## BRIEF
Based on the listing below, report how many lines contain the word "against". Nothing but the number, please.

## RECORDS SUPPLIED
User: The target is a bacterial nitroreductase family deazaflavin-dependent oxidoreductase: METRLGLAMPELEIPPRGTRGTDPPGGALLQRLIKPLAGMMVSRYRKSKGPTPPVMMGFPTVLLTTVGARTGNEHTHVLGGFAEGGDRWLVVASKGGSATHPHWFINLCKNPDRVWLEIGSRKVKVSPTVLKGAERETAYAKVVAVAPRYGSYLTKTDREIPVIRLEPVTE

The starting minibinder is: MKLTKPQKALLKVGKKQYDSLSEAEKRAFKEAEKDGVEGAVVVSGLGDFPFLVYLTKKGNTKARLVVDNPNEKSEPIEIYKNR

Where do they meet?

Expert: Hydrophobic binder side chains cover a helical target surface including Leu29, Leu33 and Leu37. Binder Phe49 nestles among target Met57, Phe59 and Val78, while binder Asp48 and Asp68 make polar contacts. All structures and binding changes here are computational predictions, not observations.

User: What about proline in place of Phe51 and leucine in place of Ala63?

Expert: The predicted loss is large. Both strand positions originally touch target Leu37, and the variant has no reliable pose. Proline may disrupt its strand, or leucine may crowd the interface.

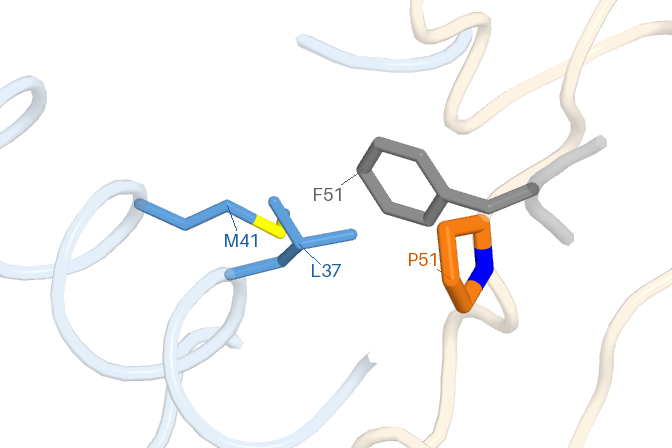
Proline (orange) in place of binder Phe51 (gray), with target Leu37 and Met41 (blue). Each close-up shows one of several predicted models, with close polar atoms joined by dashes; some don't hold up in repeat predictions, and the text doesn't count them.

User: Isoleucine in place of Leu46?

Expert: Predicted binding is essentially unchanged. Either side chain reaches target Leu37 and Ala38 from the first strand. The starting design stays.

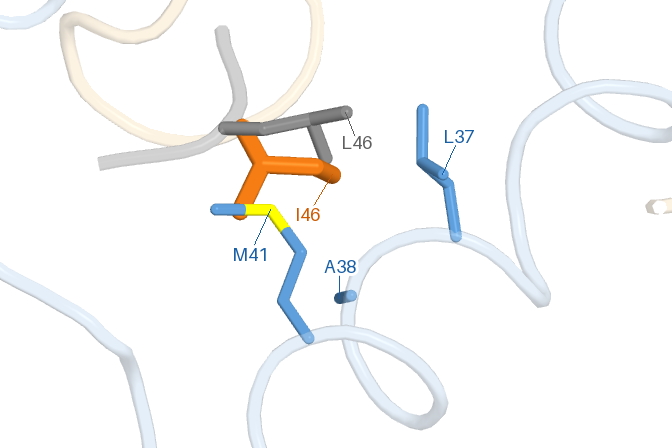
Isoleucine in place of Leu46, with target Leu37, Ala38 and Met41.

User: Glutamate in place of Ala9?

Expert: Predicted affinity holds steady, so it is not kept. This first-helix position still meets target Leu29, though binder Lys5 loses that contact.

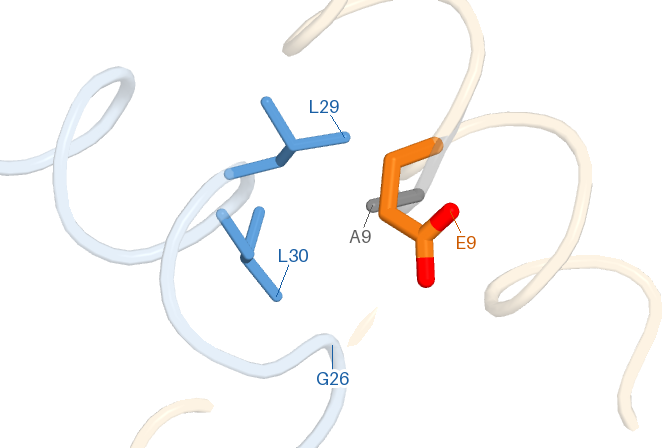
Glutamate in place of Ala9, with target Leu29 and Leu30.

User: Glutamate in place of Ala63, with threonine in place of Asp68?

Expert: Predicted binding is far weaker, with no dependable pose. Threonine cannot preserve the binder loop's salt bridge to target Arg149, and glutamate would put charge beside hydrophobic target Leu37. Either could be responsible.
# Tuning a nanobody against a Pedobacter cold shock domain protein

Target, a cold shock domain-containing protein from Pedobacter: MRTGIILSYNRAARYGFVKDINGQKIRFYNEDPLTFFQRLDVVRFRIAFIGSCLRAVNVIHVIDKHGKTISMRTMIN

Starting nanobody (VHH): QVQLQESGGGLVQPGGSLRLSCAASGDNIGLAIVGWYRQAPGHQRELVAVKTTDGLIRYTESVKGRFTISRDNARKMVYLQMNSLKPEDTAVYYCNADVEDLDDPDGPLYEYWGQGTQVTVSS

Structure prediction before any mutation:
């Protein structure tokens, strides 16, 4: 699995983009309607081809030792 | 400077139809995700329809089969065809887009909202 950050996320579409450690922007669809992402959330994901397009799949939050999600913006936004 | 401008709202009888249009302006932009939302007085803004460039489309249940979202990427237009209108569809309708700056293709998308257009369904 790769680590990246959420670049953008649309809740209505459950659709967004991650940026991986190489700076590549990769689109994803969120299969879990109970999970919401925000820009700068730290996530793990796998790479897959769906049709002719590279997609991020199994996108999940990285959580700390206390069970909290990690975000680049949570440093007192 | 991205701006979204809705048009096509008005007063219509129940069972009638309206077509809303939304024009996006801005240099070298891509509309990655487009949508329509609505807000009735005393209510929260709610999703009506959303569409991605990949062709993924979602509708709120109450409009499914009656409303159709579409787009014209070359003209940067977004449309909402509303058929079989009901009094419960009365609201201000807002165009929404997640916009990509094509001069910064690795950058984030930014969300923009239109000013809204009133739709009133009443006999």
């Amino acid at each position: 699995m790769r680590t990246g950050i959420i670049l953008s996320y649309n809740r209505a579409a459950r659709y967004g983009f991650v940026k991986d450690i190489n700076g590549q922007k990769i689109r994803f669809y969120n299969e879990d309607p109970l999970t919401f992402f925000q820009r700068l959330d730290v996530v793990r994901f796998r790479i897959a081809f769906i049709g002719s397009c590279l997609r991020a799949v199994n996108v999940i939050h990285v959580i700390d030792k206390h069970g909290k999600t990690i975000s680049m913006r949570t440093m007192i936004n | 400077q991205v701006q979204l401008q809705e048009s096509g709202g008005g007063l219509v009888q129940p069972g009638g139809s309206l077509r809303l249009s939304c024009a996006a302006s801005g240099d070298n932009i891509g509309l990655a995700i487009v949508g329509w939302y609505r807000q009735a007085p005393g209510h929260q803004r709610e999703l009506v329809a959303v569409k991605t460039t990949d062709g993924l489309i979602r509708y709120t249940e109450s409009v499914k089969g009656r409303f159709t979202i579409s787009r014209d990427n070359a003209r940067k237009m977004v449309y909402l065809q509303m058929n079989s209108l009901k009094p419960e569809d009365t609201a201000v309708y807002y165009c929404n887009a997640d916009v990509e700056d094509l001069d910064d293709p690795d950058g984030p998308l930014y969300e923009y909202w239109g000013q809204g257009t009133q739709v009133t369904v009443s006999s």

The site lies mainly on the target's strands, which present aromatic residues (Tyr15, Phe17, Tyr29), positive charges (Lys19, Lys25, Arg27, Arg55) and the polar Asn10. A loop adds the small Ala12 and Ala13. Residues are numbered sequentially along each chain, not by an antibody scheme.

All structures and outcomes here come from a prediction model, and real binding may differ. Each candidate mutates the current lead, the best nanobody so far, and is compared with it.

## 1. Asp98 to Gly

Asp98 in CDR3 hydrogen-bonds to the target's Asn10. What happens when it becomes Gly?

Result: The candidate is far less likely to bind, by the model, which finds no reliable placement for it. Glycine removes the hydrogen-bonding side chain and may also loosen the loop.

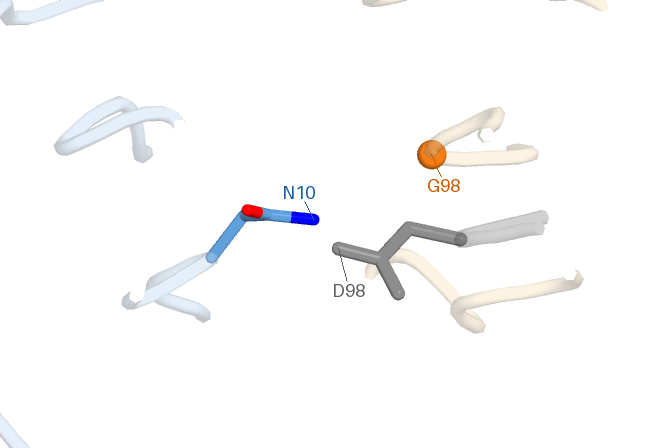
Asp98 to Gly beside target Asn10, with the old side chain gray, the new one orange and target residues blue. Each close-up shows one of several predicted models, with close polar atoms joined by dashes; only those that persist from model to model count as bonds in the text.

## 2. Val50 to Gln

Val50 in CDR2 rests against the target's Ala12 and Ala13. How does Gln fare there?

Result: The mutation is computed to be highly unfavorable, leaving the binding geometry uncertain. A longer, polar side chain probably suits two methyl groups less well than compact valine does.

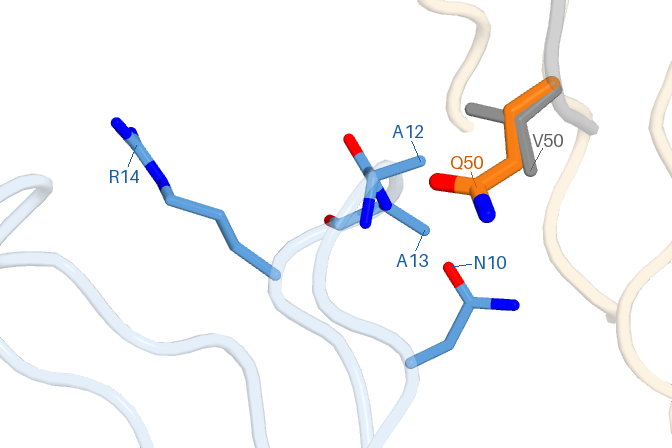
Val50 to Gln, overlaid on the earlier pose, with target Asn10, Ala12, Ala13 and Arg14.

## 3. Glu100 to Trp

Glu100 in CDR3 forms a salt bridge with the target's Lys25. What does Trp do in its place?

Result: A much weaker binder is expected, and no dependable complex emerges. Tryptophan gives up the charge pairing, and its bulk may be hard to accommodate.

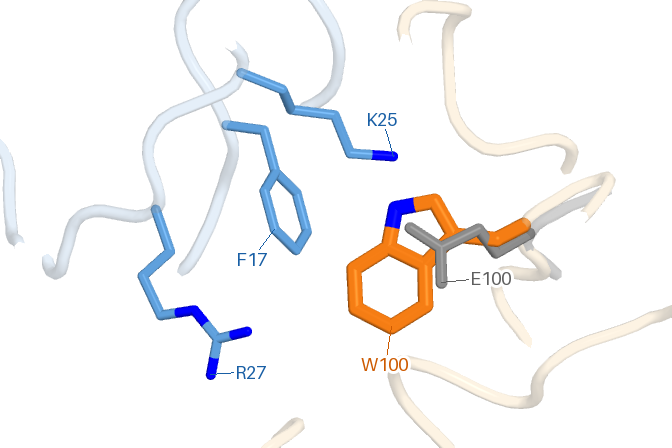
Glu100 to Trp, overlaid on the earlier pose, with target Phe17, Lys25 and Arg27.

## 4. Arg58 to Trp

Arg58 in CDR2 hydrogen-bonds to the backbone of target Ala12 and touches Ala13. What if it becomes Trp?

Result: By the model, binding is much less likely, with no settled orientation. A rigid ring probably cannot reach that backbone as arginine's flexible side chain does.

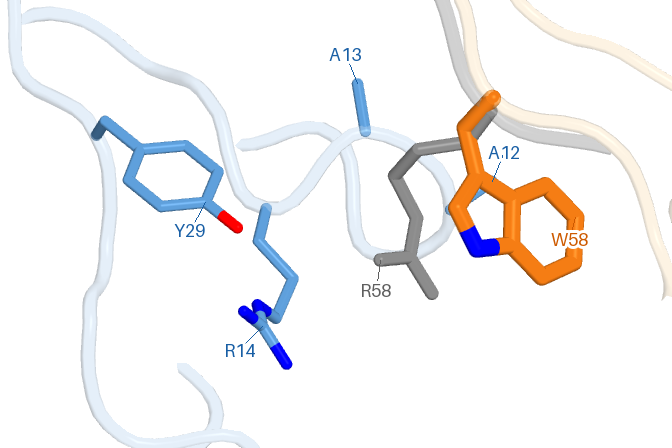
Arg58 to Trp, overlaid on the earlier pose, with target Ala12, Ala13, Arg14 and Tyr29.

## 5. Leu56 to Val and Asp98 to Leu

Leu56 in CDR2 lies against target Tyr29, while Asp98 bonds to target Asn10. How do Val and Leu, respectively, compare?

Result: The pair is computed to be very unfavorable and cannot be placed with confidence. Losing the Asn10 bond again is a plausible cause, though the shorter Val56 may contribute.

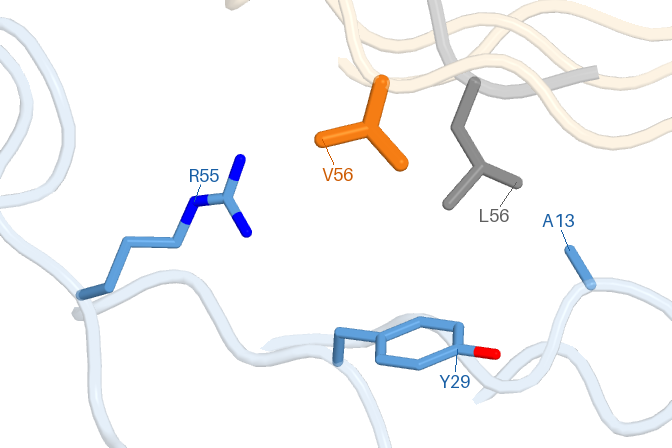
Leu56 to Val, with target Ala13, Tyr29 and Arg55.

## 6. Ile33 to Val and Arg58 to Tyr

## TASK RESULT
3